Перед нами последнее произведение Делеза. Трагическое письмо, обращенное к самому себе в ретроспекции прощального взгляда. Письмо больного человека, предчувствующего момент, когда логика боли из пограничной превратится в тотальную и смертоносную. Время, когда сопротивляться болезни будет немыслимо, а мыслить - прежде всего саму болезнь - невозможно. Предчувствуя катастрофу, философ старается именно ее сделать объектом мысли, образовав хрупкое сочетание смысла и факта, возможного в опережающем высказывании.
Главы книги - пестрые размышления, критические заметки и литературные очерки, объединенные темой болезни, образами больного языка и больного сознания. Привычные для любителей шизоанализа авторитеты - Арто, Ницше, Беккет, Кафка - высвечиваются в клиническом аспекте "случая". Случая языка. Все они - заключенные клиники, где источники больного сознания локализуются в изоляторе литературного творчества. Пишущий всегда творит новый язык, утверждает Пруст. И этот язык обречен на процедуру отторжения, продолжает Делез. Отвергнутое письмо, божественное косноязычие, заикание, лингвистические фантомы шизофрении, извращенное обращение с языком и язык, порождающий извращение, - вот спектр явлений, достойный критического разбора. Литературное творчество как способ преодоления пагубной логики болезни - вот сверхизмерение "Критики".

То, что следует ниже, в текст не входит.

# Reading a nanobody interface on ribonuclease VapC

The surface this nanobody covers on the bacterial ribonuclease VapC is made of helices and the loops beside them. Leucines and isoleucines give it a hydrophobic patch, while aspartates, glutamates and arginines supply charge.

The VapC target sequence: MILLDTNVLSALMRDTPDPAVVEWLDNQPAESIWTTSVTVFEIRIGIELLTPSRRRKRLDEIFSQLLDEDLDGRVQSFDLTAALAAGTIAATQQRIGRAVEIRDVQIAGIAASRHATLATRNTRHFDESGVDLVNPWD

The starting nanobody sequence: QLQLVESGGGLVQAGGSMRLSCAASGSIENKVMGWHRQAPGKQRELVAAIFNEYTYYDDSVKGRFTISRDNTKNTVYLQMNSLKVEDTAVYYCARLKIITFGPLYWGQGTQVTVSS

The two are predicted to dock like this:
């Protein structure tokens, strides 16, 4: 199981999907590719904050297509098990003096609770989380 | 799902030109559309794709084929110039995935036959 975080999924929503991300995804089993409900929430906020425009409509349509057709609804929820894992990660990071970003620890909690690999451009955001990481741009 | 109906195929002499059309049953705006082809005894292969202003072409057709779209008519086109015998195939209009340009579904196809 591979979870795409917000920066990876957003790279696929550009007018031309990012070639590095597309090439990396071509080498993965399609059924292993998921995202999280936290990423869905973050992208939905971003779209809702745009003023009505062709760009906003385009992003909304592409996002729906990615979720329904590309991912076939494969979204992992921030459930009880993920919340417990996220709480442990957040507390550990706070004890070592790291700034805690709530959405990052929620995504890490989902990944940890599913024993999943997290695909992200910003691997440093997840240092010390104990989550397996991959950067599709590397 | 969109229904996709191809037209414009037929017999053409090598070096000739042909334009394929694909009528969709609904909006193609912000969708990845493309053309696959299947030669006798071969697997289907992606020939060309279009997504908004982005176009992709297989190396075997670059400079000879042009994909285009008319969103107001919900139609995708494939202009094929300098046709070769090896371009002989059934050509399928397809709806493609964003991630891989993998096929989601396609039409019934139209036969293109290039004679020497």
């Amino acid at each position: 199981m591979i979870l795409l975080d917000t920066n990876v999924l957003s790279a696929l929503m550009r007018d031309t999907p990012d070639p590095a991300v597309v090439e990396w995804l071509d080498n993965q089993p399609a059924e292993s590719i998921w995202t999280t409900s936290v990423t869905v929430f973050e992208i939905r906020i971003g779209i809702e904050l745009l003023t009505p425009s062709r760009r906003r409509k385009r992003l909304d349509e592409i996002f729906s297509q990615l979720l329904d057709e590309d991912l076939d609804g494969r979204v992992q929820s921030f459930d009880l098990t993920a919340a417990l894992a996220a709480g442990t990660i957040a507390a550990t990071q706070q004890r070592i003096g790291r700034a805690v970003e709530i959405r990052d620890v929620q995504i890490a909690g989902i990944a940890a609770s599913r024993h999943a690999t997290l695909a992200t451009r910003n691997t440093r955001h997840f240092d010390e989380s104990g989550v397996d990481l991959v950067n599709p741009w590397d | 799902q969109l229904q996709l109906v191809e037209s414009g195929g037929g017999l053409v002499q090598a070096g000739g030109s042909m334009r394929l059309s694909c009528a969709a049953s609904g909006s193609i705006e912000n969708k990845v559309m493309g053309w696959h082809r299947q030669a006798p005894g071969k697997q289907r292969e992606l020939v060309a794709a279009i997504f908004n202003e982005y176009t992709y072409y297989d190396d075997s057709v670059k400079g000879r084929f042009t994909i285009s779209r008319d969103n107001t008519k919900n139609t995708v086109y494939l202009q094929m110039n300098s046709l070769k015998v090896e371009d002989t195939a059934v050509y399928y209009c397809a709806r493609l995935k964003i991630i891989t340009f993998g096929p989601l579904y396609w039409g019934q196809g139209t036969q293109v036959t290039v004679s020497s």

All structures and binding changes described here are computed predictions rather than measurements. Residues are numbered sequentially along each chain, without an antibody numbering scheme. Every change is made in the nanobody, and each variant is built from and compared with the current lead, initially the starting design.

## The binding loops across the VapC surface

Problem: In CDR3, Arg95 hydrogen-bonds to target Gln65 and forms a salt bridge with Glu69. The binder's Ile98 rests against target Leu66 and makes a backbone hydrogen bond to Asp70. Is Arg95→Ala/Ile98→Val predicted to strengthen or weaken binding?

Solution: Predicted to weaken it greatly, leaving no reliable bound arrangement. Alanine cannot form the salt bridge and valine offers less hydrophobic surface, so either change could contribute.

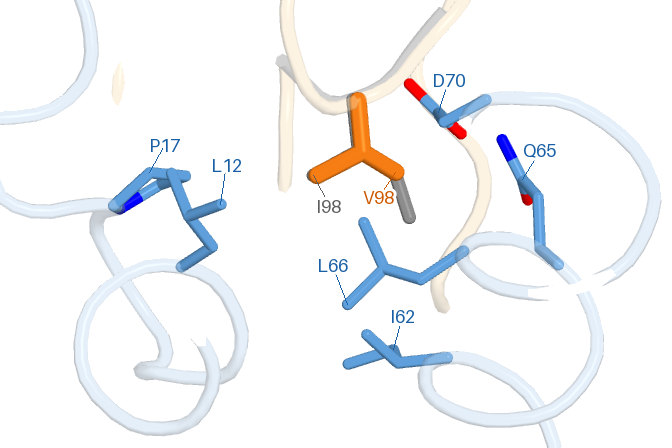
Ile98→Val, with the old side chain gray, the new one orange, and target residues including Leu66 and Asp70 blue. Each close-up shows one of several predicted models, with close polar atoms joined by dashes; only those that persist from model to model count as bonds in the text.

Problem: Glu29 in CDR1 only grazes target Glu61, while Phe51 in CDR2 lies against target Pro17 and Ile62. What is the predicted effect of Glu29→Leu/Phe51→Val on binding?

Главный вопрос текста - "Как возможна литература?" - приводит к ответу, который неизбежно превращает филологию в метафизику. Литература возможна лишь как самоутверждение смысла перед ликом бессмыслия, рождение нечто в разворачивающемся поле ничто. Внимание философа совершает круг, вновь возвращаясь к проблематике, анализ которой сделал его знаменитым. Невооруженным взглядом видно, что "Критика и клиника" дублирует "Логику смысла".
Однако между этими текстами существует заметное различие, которое и придает ценность повторению делезовской мысли. Машина мысли в "Клиники" разобрана, ее детали существуют в пространстве нереализованного замысла. Читателю предоставляется повертеть в руках лишь фрагменты, лоскутки текстов, привлекшие внимание философа, чтобы самому понять их значение. Лаборатория смысла пустует. Разум, затеявший синтез алхимического эликсира, оставил свой проект незавершенным. Энциклопедия абсурда осталась недописанной.
Тот же, кто решится продолжить делезовскую мысль, восстановить замысел и встроиться в разомкнутую концептуальную схему, должен будет дать клятву Гиппократа, потому что писать для Делеза значит лечить. Исцелять болезни мироздания, которые всегда слиты с болезнями души, которым нет числа. Излечение связано с личным постижением: понять значит заразиться (бессмыслием), чтобы, вступив в борьбу со смертельным недугом, самому породить новый смысл. Роли врача и больного слиты в фигуре философа-алхимика, который должен стать исцеляющим, исцеляемым и эликсиром, несущим исцеление и восстановление потерянной целостности мира. Эта целостность не дана (и не может быть дана) в книге. Она возможна лишь как предразмеченный путь, по которому двинется другой.